++++ Input for this task

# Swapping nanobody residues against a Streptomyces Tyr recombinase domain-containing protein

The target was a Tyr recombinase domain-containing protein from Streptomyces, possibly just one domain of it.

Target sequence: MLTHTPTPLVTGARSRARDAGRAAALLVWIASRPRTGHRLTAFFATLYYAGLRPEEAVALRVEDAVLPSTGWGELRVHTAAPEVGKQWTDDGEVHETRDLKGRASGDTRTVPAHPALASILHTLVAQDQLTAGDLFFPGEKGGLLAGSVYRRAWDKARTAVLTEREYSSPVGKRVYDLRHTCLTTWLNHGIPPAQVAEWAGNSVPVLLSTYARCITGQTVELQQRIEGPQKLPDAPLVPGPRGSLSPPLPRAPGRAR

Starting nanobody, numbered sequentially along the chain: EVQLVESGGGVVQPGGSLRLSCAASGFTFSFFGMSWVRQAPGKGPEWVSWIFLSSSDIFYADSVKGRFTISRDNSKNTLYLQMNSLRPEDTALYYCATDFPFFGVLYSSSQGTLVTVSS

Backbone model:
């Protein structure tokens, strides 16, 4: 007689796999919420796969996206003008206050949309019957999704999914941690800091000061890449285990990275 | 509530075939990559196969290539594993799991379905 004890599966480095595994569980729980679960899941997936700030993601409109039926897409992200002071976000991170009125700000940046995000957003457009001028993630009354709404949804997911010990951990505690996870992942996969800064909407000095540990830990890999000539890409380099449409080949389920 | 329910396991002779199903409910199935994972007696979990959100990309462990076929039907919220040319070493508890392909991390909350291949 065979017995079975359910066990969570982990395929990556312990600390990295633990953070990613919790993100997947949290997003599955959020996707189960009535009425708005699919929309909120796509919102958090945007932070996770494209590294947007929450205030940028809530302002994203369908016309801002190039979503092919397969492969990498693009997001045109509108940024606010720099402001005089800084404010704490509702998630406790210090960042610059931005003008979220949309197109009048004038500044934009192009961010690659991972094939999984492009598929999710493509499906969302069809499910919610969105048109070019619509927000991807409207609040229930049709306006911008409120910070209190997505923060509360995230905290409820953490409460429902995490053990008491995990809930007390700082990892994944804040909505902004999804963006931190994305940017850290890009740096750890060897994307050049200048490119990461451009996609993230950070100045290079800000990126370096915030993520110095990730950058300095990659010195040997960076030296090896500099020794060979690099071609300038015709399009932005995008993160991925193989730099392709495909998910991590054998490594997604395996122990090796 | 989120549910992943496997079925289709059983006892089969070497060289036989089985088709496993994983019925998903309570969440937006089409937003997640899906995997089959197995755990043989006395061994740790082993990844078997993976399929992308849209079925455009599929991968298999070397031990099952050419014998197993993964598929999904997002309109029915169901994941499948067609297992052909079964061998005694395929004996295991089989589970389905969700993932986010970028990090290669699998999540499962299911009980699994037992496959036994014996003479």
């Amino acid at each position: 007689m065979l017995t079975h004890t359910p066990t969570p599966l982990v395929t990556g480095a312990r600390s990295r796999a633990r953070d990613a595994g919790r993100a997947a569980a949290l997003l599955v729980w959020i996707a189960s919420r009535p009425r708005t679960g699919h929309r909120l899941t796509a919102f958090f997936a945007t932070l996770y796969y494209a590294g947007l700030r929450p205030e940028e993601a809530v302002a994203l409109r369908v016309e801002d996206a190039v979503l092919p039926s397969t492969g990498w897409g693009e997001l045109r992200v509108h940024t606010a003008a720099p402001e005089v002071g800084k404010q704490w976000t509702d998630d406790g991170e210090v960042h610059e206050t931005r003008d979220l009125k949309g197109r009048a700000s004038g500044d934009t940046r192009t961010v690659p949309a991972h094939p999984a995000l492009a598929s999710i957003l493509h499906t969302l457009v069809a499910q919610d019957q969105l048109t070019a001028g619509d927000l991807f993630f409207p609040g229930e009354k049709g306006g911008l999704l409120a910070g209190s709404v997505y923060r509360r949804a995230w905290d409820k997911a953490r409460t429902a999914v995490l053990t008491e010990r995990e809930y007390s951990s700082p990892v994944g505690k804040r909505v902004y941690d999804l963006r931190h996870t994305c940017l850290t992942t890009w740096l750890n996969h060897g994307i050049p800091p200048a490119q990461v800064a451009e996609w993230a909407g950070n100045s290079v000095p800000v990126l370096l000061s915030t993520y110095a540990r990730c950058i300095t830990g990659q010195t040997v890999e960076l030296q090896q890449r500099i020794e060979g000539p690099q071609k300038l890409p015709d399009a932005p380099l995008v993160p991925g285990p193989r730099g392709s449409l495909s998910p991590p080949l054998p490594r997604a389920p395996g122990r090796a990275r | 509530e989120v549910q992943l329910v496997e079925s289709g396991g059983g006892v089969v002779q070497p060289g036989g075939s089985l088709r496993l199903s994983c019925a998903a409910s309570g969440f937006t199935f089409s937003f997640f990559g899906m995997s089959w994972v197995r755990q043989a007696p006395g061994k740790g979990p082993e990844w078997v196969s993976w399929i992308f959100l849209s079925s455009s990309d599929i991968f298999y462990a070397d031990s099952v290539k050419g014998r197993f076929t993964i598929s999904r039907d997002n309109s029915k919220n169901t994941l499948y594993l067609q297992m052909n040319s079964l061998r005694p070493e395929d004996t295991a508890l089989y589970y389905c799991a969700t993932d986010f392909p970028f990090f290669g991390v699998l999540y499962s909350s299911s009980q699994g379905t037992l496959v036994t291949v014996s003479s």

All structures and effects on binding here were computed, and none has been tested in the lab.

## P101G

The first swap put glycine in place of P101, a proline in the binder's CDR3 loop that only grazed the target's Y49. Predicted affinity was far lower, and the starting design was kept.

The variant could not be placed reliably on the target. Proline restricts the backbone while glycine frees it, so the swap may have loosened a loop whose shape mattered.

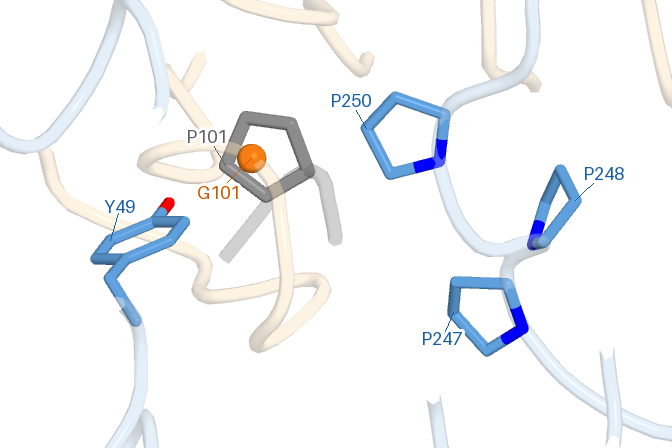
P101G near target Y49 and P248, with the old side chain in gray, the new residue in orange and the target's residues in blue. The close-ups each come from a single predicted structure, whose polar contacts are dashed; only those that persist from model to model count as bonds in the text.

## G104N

++++++++

To do> Output the data above in full. Skip every picture.

Exercise result>
# Swapping nanobody residues against a Streptomyces Tyr recombinase domain-containing protein

The target was a Tyr recombinase domain-containing protein from Streptomyces, possibly just one domain of it.

Target sequence: MLTHTPTPLVTGARSRARDAGRAAALLVWIASRPRTGHRLTAFFATLYYAGLRPEEAVALRVEDAVLPSTGWGELRVHTAAPEVGKQWTDDGEVHETRDLKGRASGDTRTVPAHPALASILHTLVAQDQLTAGDLFFPGEKGGLLAGSVYRRAWDKARTAVLTEREYSSPVGKRVYDLRHTCLTTWLNHGIPPAQVAEWAGNSVPVLLSTYARCITGQTVELQQRIEGPQKLPDAPLVPGPRGSLSPPLPRAPGRAR

Starting nanobody, numbered sequentially along the chain: EVQLVESGGGVVQPGGSLRLSCAASGFTFSFFGMSWVRQAPGKGPEWVSWIFLSSSDIFYADSVKGRFTISRDNSKNTLYLQMNSLRPEDTALYYCATDFPFFGVLYSSSQGTLVTVSS

Backbone model:
């Protein structure tokens, strides 16, 4: 007689796999919420796969996206003008206050949309019957999704999914941690800091000061890449285990990275 | 509530075939990559196969290539594993799991379905 004890599966480095595994569980729980679960899941997936700030993601409109039926897409992200002071976000991170009125700000940046995000957003457009001028993630009354709404949804997911010990951990505690996870992942996969800064909407000095540990830990890999000539890409380099449409080949389920 | 329910396991002779199903409910199935994972007696979990959100990309462990076929039907919220040319070493508890392909991390909350291949 065979017995079975359910066990969570982990395929990556312990600390990295633990953070990613919790993100997947949290997003599955959020996707189960009535009425708005699919929309909120796509919102958090945007932070996770494209590294947007929450205030940028809530302002994203369908016309801002190039979503092919397969492969990498693009997001045109509108940024606010720099402001005089800084404010704490509702998630406790210090960042610059931005003008979220949309197109009048004038500044934009192009961010690659991972094939999984492009598929999710493509499906969302069809499910919610969105048109070019619509927000991807409207609040229930049709306006911008409120910070209190997505923060509360995230905290409820953490409460429902995490053990008491995990809930007390700082990892994944804040909505902004999804963006931190994305940017850290890009740096750890060897994307050049200048490119990461451009996609993230950070100045290079800000990126370096915030993520110095990730950058300095990659010195040997960076030296090896500099020794060979690099071609300038015709399009932005995008993160991925193989730099392709495909998910991590054998490594997604395996122990090796 | 989120549910992943496997079925289709059983006892089969070497060289036989089985088709496993994983019925998903309570969440937006089409937003997640899906995997089959197995755990043989006395061994740790082993990844078997993976399929992308849209079925455009599929991968298999070397031990099952050419014998197993993964598929999904997002309109029915169901994941499948067609297992052909079964061998005694395929004996295991089989589970389905969700993932986010970028990090290669699998999540499962299911009980699994037992496959036994014996003479």
């Amino acid at each position: 007689m065979l017995t079975h004890t359910p066990t969570p599966l982990v395929t990556g480095a312990r600390s990295r796999a633990r953070d990613a595994g919790r993100a997947a569980a949290l997003l599955v729980w959020i996707a189960s919420r009535p009425r708005t679960g699919h929309r909120l899941t796509a919102f958090f997936a945007t932070l996770y796969y494209a590294g947007l700030r929450p205030e940028e993601a809530v302002a994203l409109r369908v016309e801002d996206a190039v979503l092919p039926s397969t492969g990498w897409g693009e997001l045109r992200v509108h940024t606010a003008a720099p402001e005089v002071g800084k404010q704490w976000t509702d998630d406790g991170e210090v960042h610059e206050t931005r003008d979220l009125k949309g197109r009048a700000s004038g500044d934009t940046r192009t961010v690659p949309a991972h094939p999984a995000l492009a598929s999710i957003l493509h499906t969302l457009v069809a499910q919610d019957q969105l048109t070019a001028g619509d927000l991807f993630f409207p609040g229930e009354k049709g306006g911008l999704l409120a910070g209190s709404v997505y923060r509360r949804a995230w905290d409820k997911a953490r409460t429902a999914v995490l053990t008491e010990r995990e809930y007390s951990s700082p990892v994944g505690k804040r909505v902004y941690d999804l963006r931190h996870t994305c940017l850290t992942t890009w740096l750890n996969h060897g994307i050049p800091p200048a490119q990461v800064a451009e996609w993230a909407g950070n100045s290079v000095p800000v990126l370096l000061s915030t993520y110095a540990r990730c950058i300095t830990g990659q010195t040997v890999e960076l030296q090896q890449r500099i020794e060979g000539p690099q071609k300038l890409p015709d399009a932005p380099l995008v993160p991925g285990p193989r730099g392709s449409l495909s998910p991590p080949l054998p490594r997604a389920p395996g122990r090796a990275r | 509530e989120v549910q992943l329910v496997e079925s289709g396991g059983g006892v089969v002779q070497p060289g036989g075939s089985l088709r496993l199903s994983c019925a998903a409910s309570g969440f937006t199935f089409s937003f997640f990559g899906m995997s089959w994972v197995r755990q043989a007696p006395g061994k740790g979990p082993e990844w078997v196969s993976w399929i992308f959100l849209s079925s455009s990309d599929i991968f298999y462990a070397d031990s099952v290539k050419g014998r197993f076929t993964i598929s999904r039907d997002n309109s029915k919220n169901t994941l499948y594993l067609q297992m052909n040319s079964l061998r005694p070493e395929d004996t295991a508890l089989y589970y389905c799991a969700t993932d986010f392909p970028f990090f290669g991390v699998l999540y499962s909350s299911s009980q699994g379905t037992l496959v036994t291949v014996s003479s």

All structures and effects on binding here were computed, and none has been tested in the lab.

## P101G

The first swap put glycine in place of P101, a proline in the binder's CDR3 loop that only grazed the target's Y49. Predicted affinity was far lower, and the starting design was kept.

The variant could not be placed reliably on the target. Proline restricts the backbone while glycine frees it, so the swap may have loosened a loop whose shape mattered.

P101G near target Y49 and P248, with the old side chain in gray, the new residue in orange and the target's residues in blue. The close-ups each come from a single predicted structure, whose polar contacts are dashed; only those that persist from model to model count as bonds in the text.

## G104N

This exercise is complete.